Updated: I’ve written a follow-up on research ethics to make up for some problems in this post.

Yes, that title does in fact include the phrase “pureed bee heads”. While on vacation, I was doing some reading on basic stuff related to neonicotinoids, my favorite pesticide class1. One paper that came up was a 2001 toxicity study done by researchers at Bayer AG on the effects of imidacloprid on honey bees. The results are not terribly surprising to anyone who knows anything about the (acute) effects of neonicotinoids on bees (neonics kill bees at high doses, make them behave funny at lower doses). Even though the results are unsurprising, the methods were interesting to me. Partly this is because I just don’t know that much about the field. But bonus for you is that you get to learn about interesting (but gruesome!) methods for find stuff out.

When I was reading that book on pesticide metabolism, there were a lot of passing methods to interesting methods. One method involved taking rabbit or other animal skin and spreading it thin to test skin absorption of a pesticide. A bit “ewww”, right? But, neat that they can figure things out using it, right? In this study2, two of the things they wanted to study were if proteins in the brain bound to imidacloprid or chemicals that are by-products of organism reactions with imidacloprid (called metabolites) and if neurons in the presence of those chemicals reacted differently to electrical signals. To study this, they cut off bee heads and pureed them.

No, really:

For biochemical studies, worker honeybees were carefully collected from hive combs (collection site: Burscheid, Germany) and directly frozen using dry ice. Bee heads were then separated from other body parts by vigorous shaking and recovered by sieving. The heads were then frozen at -40°C (usually not longer than 6 weeks) until use.

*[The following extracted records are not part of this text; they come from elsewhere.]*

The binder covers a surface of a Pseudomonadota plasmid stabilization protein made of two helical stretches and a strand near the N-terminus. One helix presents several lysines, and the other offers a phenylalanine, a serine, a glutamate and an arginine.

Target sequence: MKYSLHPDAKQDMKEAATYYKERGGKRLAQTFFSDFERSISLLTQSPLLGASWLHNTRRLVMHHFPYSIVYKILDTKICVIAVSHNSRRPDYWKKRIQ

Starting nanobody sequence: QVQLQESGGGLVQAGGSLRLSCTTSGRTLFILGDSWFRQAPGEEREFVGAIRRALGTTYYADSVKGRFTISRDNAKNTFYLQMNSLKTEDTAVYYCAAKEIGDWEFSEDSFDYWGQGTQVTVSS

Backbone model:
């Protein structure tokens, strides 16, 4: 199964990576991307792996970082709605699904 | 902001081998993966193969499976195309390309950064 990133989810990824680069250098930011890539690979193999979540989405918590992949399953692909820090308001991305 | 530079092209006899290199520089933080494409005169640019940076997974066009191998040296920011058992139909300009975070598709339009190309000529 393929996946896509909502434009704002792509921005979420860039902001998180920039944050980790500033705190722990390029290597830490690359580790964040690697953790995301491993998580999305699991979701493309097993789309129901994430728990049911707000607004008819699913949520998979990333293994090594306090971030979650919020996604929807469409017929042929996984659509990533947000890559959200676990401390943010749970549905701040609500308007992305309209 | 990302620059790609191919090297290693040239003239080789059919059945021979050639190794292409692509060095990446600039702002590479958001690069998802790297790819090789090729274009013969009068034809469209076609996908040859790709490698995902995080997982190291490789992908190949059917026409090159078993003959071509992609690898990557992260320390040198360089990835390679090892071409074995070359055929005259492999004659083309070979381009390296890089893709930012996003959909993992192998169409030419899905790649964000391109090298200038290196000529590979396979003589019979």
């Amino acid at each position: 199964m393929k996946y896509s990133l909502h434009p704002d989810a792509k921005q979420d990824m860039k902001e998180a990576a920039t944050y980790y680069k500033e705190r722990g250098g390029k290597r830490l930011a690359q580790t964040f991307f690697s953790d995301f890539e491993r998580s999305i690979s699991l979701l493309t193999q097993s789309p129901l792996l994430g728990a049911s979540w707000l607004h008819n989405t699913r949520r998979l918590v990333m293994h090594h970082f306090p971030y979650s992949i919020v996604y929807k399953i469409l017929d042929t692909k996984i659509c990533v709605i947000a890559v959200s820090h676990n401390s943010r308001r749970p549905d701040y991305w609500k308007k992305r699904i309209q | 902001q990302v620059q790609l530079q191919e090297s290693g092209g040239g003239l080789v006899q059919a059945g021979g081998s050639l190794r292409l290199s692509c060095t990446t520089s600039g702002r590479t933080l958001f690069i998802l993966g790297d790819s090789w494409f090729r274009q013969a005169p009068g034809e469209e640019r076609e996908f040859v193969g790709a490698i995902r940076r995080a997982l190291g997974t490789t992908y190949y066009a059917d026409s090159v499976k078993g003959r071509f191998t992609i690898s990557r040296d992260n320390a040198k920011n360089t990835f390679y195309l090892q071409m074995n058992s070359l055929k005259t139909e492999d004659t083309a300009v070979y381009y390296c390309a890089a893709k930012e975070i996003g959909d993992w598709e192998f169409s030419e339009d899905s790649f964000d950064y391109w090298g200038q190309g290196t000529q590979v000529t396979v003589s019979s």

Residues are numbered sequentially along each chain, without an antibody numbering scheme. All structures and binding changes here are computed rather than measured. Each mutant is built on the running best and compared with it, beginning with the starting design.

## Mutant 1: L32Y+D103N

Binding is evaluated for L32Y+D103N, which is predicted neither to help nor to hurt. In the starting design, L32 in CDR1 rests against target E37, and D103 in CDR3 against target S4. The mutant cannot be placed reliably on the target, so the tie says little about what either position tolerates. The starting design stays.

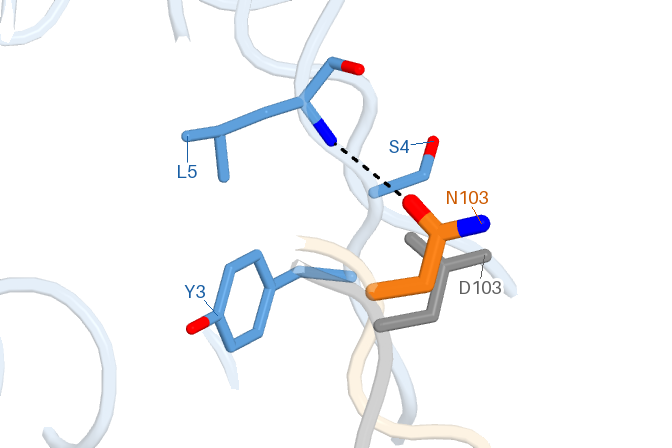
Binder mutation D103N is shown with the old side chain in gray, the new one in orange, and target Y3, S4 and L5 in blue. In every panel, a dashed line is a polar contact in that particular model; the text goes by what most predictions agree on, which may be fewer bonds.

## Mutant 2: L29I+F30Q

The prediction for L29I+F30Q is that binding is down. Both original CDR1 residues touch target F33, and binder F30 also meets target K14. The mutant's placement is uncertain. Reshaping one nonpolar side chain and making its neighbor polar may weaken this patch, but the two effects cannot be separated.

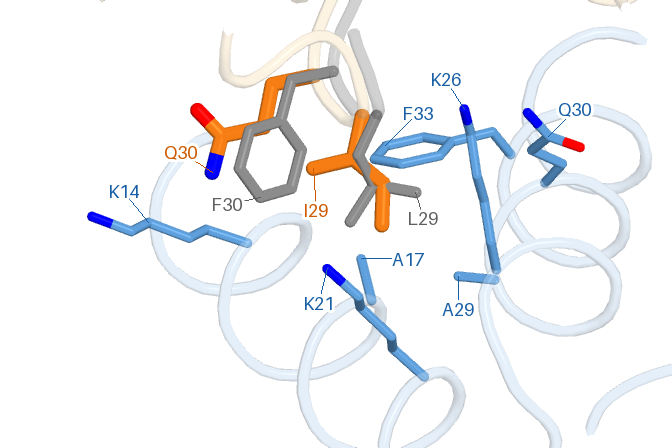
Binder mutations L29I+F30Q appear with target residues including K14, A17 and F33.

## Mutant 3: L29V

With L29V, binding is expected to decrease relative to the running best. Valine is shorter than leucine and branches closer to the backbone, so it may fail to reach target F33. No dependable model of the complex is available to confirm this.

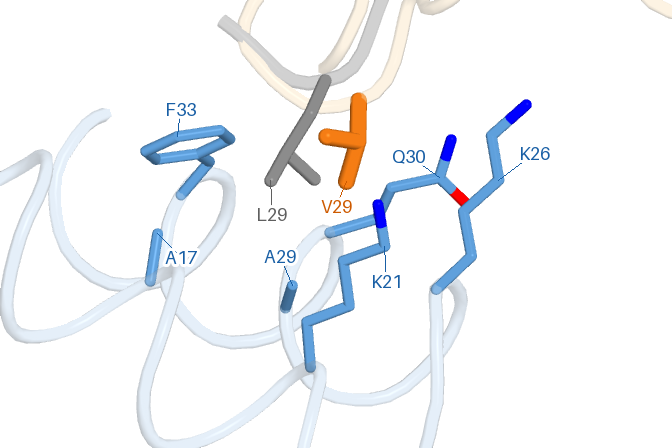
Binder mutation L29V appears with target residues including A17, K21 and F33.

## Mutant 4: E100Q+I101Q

Bee heads weighing 10g were homogenized in 200 ml ice-cold 0.1 M [molar] potassium phosphate buffer, pH 7.4 containing 95mM sucrose using a motor-driven Ultra Turrax blender. The homogenate was then centrifuged for 10 min at 1200*g* and the resulting supernatant was filtered through five layers of cheesecloth and then used without prior purification.

In short, they froze bees, separated their heads by shaking and tossing thru (probably) a small mesh, then later pureed them using a fancy science blender device and mixed it with sugar solution and other chemicals. Then they did some tests to see if anything in there reacted with imidacloprid or with common metabolites of it. In a related experiment they separated neurons out of those bee heads and ran electrical currents thru them when they were floating in solutions containing different amounts of chemicals that might interfere with electrical activity.

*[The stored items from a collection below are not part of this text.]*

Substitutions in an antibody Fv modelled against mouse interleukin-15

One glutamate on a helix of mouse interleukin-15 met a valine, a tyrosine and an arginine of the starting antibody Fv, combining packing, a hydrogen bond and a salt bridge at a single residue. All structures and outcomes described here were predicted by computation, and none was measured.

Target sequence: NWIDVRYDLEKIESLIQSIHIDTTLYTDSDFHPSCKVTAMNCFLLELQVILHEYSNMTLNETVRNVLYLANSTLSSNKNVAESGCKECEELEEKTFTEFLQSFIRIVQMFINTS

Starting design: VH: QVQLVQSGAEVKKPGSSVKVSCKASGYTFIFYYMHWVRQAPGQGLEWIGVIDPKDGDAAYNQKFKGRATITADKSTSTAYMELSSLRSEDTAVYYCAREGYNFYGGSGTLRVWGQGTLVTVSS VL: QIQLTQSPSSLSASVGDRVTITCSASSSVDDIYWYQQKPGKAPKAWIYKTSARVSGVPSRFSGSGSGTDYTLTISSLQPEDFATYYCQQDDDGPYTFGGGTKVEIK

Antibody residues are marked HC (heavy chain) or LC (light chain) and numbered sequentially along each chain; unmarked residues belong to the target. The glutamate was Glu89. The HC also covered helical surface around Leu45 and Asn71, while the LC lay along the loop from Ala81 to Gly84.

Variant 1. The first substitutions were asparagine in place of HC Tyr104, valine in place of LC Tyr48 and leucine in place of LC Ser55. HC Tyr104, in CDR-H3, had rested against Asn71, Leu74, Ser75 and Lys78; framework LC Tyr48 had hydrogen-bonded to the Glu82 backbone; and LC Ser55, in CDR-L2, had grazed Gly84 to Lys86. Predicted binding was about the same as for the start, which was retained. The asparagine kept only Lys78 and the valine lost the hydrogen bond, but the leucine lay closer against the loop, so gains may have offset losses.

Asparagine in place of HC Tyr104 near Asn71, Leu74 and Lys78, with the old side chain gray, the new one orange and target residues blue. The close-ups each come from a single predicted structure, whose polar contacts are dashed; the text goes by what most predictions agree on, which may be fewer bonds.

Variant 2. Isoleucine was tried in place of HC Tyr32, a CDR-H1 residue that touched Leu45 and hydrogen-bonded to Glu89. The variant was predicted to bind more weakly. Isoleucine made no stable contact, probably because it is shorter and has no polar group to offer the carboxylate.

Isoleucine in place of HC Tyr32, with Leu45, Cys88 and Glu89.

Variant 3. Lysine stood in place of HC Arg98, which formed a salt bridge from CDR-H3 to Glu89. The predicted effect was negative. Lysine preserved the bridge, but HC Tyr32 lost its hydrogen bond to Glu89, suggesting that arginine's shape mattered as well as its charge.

This is gruesome. While doing more population based studies is useful — for example, feed bees the chemicals of interest and see what happens over time — it’s also necessary to find out exactly what is going on at the physical level rather than just correlations. In this case, they are trying to see if and how imidacloprid affects bees in the brain by directly extracting the relevant parts and doing experiments on them. One result they got which would be much harder to tease out using what I would think as an obvious way to test toxicity (feed the chemical to bees, see which ones die), is that there are different forms of the same brain receptors that are reacting to imidacloprid and to different degrees. To do that, they had to puree bee heads. No doubt these are obvious methods to someone in the field, but to me they are gruesome (but neat!) science methods3.

Gruesome Science Methods might become a series. We’ll see. Pesticide studies definitely lend themselves to it.

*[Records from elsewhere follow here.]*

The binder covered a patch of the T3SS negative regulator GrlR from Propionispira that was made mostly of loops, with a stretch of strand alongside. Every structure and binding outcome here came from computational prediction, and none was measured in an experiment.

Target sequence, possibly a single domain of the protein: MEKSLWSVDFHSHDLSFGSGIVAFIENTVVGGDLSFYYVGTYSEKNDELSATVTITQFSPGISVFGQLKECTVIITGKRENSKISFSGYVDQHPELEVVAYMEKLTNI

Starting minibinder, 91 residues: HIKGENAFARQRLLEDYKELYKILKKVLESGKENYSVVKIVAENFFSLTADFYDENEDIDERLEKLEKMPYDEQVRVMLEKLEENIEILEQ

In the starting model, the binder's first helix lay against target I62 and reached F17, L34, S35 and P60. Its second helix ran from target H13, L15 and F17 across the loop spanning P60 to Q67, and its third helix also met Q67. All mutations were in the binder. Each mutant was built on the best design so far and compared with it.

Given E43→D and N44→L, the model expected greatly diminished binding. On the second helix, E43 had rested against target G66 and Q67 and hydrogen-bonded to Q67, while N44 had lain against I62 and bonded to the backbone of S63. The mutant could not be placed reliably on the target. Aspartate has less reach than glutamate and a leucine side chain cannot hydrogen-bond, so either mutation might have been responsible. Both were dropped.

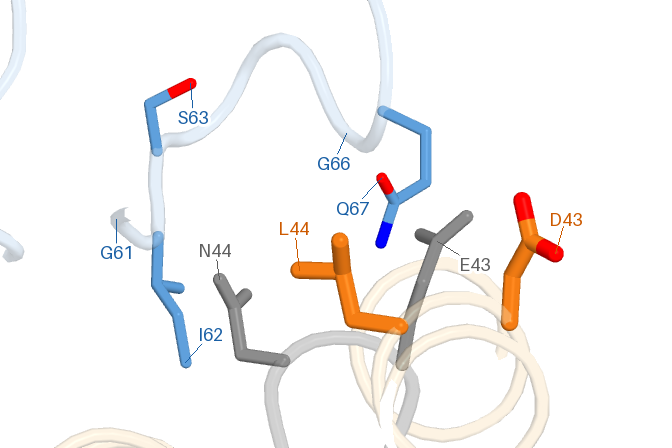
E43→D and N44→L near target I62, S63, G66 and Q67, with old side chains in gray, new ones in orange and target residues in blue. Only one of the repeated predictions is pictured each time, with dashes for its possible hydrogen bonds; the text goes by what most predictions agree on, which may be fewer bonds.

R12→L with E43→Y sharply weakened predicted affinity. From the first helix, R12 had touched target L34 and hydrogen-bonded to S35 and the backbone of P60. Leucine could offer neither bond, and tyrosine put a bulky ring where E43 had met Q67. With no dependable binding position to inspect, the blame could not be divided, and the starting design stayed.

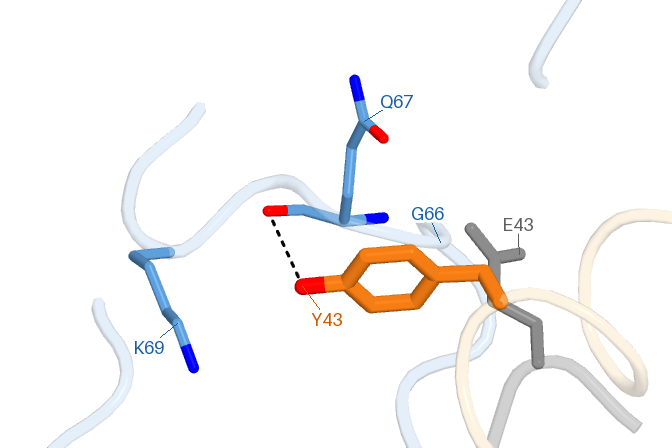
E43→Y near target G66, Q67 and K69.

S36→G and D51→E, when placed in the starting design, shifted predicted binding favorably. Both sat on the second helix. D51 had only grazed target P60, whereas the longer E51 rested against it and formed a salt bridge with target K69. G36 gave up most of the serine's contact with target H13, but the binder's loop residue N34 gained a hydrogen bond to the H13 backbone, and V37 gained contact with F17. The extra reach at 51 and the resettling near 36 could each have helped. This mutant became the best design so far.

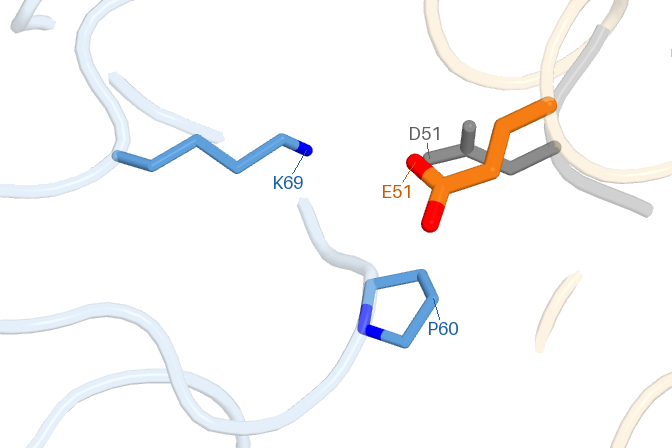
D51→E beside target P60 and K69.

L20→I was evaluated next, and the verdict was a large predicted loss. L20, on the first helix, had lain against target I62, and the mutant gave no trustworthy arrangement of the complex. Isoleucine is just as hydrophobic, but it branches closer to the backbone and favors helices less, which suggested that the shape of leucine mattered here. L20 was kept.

  1. I had, shall we say, slightly better access to scholarly works than I normally have and slurped down a bunch.
  2. I apologize for linking to a closed access article. I’m not really sure how to handle this honestly. It’s not really reasonable to just ignore all science not published as open access…
  3. I may have excitedly told everyone I possibly could while on vacation if the subject was at all relevant to conversation. I may have even talked about it over dinner.